§ **PROBLEM REQUIREMENTS**
Range to output from the entries below: the line containing "The site is" through the line containing "With leucine in". Set it down exactly, ends included, nothing else.

Saved entries:
▼

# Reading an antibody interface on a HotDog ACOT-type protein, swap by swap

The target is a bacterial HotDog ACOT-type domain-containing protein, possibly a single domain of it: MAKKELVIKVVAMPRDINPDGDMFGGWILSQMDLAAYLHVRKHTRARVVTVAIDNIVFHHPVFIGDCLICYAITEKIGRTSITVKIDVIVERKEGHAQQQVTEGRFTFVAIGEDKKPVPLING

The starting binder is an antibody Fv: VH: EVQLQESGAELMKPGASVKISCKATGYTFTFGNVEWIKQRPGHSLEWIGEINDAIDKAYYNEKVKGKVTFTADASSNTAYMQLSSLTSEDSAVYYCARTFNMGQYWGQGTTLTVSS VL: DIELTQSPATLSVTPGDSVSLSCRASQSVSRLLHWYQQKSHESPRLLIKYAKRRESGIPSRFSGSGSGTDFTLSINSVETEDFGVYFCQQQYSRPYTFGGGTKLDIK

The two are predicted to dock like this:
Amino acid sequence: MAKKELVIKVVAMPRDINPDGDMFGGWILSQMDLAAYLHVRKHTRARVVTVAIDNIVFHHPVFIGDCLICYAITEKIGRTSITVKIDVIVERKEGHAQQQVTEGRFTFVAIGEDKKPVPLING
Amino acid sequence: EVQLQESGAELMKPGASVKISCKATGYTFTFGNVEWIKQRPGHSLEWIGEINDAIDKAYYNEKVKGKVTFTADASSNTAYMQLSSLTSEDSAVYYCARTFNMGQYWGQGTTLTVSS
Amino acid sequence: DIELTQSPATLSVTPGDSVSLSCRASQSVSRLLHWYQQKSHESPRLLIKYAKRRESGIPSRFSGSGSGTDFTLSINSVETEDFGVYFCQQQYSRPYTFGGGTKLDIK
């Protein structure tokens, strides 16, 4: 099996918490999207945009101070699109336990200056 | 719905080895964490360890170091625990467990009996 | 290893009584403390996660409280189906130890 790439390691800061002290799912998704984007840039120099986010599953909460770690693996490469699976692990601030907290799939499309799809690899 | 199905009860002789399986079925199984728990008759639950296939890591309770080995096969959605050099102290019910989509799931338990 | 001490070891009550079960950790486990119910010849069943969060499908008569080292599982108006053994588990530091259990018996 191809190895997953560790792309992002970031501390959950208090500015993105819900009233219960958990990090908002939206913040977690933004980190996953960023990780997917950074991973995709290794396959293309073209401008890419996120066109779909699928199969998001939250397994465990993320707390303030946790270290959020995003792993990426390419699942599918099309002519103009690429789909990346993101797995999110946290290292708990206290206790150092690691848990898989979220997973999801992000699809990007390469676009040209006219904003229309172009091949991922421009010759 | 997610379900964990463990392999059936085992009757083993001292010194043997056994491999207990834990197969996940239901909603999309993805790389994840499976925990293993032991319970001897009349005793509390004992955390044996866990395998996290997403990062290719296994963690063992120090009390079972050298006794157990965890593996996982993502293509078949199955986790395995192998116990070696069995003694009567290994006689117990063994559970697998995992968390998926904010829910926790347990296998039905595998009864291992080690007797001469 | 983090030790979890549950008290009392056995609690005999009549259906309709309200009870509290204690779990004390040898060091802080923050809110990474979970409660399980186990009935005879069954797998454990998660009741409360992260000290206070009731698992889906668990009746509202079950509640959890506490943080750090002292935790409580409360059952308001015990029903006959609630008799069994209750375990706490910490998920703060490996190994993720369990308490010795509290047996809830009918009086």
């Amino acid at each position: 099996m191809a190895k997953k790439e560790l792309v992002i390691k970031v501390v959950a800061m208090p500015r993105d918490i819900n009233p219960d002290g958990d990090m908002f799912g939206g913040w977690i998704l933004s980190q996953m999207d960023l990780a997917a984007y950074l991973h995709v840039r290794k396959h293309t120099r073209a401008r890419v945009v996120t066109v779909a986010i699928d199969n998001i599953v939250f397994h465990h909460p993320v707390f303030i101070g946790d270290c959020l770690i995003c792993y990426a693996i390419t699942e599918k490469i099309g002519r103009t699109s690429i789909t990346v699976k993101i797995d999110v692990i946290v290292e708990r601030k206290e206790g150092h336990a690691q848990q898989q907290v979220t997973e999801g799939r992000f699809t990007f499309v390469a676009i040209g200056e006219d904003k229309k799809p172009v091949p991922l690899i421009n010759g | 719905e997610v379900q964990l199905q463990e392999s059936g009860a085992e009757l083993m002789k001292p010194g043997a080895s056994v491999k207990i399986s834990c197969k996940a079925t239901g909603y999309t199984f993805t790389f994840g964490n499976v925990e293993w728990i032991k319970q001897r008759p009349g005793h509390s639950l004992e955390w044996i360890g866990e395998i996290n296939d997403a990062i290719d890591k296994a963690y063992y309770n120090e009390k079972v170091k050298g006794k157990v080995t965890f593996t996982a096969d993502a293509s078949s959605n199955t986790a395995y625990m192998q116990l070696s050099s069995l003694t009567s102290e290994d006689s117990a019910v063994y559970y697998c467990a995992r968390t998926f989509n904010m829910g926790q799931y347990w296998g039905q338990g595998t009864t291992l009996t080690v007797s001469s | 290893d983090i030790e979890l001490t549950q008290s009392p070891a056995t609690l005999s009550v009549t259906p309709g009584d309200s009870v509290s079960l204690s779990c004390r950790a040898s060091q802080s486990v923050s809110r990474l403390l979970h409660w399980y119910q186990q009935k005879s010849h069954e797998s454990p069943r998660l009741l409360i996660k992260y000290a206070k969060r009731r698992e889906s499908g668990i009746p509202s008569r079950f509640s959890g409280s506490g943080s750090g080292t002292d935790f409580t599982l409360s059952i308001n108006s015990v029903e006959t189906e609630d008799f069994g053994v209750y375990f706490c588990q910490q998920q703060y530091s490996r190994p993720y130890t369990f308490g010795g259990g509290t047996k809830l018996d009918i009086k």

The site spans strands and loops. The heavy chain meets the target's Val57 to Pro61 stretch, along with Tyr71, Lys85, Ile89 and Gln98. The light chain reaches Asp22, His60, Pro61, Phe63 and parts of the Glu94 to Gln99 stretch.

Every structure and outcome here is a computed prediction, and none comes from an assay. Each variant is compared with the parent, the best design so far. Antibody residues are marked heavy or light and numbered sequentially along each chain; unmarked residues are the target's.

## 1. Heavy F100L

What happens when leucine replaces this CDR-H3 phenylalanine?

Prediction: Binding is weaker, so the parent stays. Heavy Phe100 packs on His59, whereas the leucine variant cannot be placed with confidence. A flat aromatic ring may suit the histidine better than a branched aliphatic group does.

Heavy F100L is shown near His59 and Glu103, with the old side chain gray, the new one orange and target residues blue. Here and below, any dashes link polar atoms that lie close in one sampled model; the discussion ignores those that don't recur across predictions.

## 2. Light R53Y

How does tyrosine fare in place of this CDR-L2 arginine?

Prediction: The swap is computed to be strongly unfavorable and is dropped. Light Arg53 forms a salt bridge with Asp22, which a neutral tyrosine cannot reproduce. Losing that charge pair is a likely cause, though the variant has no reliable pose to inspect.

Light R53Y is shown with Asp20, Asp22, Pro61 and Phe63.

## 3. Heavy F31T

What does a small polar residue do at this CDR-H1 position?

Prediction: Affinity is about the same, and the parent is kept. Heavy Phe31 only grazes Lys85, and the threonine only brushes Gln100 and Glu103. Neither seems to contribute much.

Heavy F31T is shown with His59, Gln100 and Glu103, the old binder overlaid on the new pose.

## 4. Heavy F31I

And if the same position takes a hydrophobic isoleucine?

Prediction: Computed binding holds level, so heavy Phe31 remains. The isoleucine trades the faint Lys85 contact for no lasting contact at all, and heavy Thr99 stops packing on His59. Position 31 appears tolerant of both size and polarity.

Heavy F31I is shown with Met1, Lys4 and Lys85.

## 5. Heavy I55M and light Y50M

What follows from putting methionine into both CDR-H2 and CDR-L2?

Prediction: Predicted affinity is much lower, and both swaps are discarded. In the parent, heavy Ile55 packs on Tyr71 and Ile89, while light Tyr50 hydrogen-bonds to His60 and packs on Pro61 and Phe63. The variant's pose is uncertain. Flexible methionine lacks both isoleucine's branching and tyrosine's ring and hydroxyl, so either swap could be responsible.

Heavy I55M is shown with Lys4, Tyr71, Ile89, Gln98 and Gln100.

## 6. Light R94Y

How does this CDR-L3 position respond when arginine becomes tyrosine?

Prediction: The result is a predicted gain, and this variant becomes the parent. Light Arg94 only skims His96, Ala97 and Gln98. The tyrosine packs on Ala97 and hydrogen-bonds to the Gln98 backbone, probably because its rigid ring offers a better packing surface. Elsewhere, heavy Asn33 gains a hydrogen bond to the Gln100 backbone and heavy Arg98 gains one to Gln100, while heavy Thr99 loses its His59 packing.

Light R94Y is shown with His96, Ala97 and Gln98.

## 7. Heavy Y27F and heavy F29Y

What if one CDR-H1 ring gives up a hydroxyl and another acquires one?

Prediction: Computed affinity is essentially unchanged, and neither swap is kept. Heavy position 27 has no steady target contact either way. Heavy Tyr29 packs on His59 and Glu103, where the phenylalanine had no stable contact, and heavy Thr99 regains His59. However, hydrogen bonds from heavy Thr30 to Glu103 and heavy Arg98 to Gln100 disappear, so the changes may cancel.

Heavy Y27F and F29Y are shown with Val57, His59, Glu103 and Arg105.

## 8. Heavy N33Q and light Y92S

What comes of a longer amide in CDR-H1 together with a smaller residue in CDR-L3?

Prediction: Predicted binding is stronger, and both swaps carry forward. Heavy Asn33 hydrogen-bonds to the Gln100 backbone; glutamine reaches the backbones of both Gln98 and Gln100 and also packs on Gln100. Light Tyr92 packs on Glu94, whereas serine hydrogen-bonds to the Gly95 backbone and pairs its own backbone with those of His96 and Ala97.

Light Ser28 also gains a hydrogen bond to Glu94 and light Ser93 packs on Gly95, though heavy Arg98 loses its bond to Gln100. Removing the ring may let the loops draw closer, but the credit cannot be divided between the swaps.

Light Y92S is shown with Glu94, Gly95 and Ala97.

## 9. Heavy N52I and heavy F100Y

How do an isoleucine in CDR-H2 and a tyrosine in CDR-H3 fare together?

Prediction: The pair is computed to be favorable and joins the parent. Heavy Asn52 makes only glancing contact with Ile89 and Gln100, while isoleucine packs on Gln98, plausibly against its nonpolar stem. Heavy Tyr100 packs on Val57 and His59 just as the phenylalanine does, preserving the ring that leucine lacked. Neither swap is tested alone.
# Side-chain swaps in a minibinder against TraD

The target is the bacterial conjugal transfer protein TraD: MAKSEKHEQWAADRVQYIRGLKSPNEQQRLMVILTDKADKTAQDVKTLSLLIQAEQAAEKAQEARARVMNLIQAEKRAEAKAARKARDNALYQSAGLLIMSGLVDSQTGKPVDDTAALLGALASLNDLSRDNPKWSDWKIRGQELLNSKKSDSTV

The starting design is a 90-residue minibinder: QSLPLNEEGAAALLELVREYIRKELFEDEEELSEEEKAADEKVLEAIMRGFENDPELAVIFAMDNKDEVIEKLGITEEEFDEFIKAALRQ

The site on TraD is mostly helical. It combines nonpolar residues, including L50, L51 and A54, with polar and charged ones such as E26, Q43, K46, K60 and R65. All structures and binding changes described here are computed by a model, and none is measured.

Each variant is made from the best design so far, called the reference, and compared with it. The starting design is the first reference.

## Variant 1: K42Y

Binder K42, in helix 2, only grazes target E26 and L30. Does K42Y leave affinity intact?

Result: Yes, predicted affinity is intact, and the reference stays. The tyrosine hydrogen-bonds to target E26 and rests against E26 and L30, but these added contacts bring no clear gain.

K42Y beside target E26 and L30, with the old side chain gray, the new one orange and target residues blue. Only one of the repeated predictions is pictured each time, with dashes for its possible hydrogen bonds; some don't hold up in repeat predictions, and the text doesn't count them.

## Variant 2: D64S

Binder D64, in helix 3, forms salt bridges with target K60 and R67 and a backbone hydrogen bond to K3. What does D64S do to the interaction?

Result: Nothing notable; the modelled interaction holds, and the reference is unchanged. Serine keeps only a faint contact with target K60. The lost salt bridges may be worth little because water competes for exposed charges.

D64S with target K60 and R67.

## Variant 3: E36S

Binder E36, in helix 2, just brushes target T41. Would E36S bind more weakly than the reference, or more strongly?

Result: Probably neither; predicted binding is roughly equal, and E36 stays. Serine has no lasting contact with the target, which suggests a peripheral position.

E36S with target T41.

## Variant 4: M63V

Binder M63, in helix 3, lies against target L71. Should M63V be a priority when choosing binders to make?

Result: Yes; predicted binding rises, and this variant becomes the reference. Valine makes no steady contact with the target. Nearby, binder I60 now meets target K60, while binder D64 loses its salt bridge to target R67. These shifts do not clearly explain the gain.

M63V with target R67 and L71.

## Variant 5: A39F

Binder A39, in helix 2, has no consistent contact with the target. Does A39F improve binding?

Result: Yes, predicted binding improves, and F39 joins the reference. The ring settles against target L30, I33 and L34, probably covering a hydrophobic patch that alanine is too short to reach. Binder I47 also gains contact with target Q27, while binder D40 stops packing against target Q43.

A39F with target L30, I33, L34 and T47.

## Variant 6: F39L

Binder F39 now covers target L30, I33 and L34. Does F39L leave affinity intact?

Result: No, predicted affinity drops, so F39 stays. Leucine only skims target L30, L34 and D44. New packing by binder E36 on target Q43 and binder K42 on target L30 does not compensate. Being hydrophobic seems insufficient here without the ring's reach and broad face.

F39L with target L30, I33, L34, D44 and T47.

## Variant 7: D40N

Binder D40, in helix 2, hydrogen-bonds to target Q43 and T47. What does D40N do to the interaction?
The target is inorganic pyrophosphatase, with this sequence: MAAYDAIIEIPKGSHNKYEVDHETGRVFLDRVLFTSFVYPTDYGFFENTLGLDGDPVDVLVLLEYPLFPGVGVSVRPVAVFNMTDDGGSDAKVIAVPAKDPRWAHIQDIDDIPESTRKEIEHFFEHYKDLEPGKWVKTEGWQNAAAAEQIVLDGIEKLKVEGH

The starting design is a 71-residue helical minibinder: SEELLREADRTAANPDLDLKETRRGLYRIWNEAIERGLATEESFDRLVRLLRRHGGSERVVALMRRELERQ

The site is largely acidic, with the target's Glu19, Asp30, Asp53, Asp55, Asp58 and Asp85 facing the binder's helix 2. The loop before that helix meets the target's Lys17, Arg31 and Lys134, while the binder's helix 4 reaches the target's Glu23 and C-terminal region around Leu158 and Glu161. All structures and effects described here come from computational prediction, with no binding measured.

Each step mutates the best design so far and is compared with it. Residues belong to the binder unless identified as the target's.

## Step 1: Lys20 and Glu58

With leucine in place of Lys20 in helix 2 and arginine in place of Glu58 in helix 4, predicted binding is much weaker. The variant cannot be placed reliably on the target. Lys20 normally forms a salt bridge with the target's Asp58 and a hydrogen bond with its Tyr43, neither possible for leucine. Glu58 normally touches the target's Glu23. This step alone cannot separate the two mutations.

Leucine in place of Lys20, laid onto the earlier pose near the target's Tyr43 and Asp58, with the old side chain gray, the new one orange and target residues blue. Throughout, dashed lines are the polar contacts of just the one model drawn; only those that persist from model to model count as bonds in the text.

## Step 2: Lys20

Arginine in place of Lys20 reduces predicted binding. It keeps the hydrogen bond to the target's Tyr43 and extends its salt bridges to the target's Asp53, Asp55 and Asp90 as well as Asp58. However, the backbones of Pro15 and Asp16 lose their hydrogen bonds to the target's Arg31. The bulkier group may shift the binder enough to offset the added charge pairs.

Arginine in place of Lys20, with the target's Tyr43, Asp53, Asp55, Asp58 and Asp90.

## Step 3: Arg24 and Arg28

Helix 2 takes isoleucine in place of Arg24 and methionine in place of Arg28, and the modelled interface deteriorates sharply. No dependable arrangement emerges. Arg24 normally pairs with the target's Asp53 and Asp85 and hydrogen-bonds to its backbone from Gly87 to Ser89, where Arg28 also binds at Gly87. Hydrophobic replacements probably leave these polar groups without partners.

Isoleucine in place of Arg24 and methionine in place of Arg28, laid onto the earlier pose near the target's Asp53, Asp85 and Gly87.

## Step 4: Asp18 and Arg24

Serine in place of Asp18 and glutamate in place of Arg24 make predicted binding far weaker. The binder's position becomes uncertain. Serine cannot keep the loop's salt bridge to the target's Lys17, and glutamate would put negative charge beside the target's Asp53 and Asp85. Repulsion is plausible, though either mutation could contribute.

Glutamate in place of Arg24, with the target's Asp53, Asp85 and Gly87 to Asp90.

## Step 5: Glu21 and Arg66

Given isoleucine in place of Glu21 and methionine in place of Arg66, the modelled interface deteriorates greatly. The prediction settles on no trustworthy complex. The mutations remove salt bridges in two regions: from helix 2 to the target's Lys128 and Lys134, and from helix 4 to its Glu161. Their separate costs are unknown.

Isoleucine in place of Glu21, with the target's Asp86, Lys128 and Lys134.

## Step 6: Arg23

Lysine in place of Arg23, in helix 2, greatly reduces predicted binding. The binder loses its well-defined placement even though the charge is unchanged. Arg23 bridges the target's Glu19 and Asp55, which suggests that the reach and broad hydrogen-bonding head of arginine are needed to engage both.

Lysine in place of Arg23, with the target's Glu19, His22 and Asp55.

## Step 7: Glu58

▲

§ **FINISHED TASK**
The site is largely acidic, with the target's Glu19, Asp30, Asp53, Asp55, Asp58 and Asp85 facing the binder's helix 2. The loop before that helix meets the target's Lys17, Arg31 and Lys134, while the binder's helix 4 reaches the target's Glu23 and C-terminal region around Leu158 and Glu161. All structures and effects described here come from computational prediction, with no binding measured.

Each step mutates the best design so far and is compared with it. Residues belong to the binder unless identified as the target's.

## Step 1: Lys20 and Glu58

With leucine in place of Lys20 in helix 2 and arginine in place of Glu58 in helix 4, predicted binding is much weaker. The variant cannot be placed reliably on the target. Lys20 normally forms a salt bridge with the target's Asp58 and a hydrogen bond with its Tyr43, neither possible for leucine. Glu58 normally touches the target's Glu23. This step alone cannot separate the two mutations.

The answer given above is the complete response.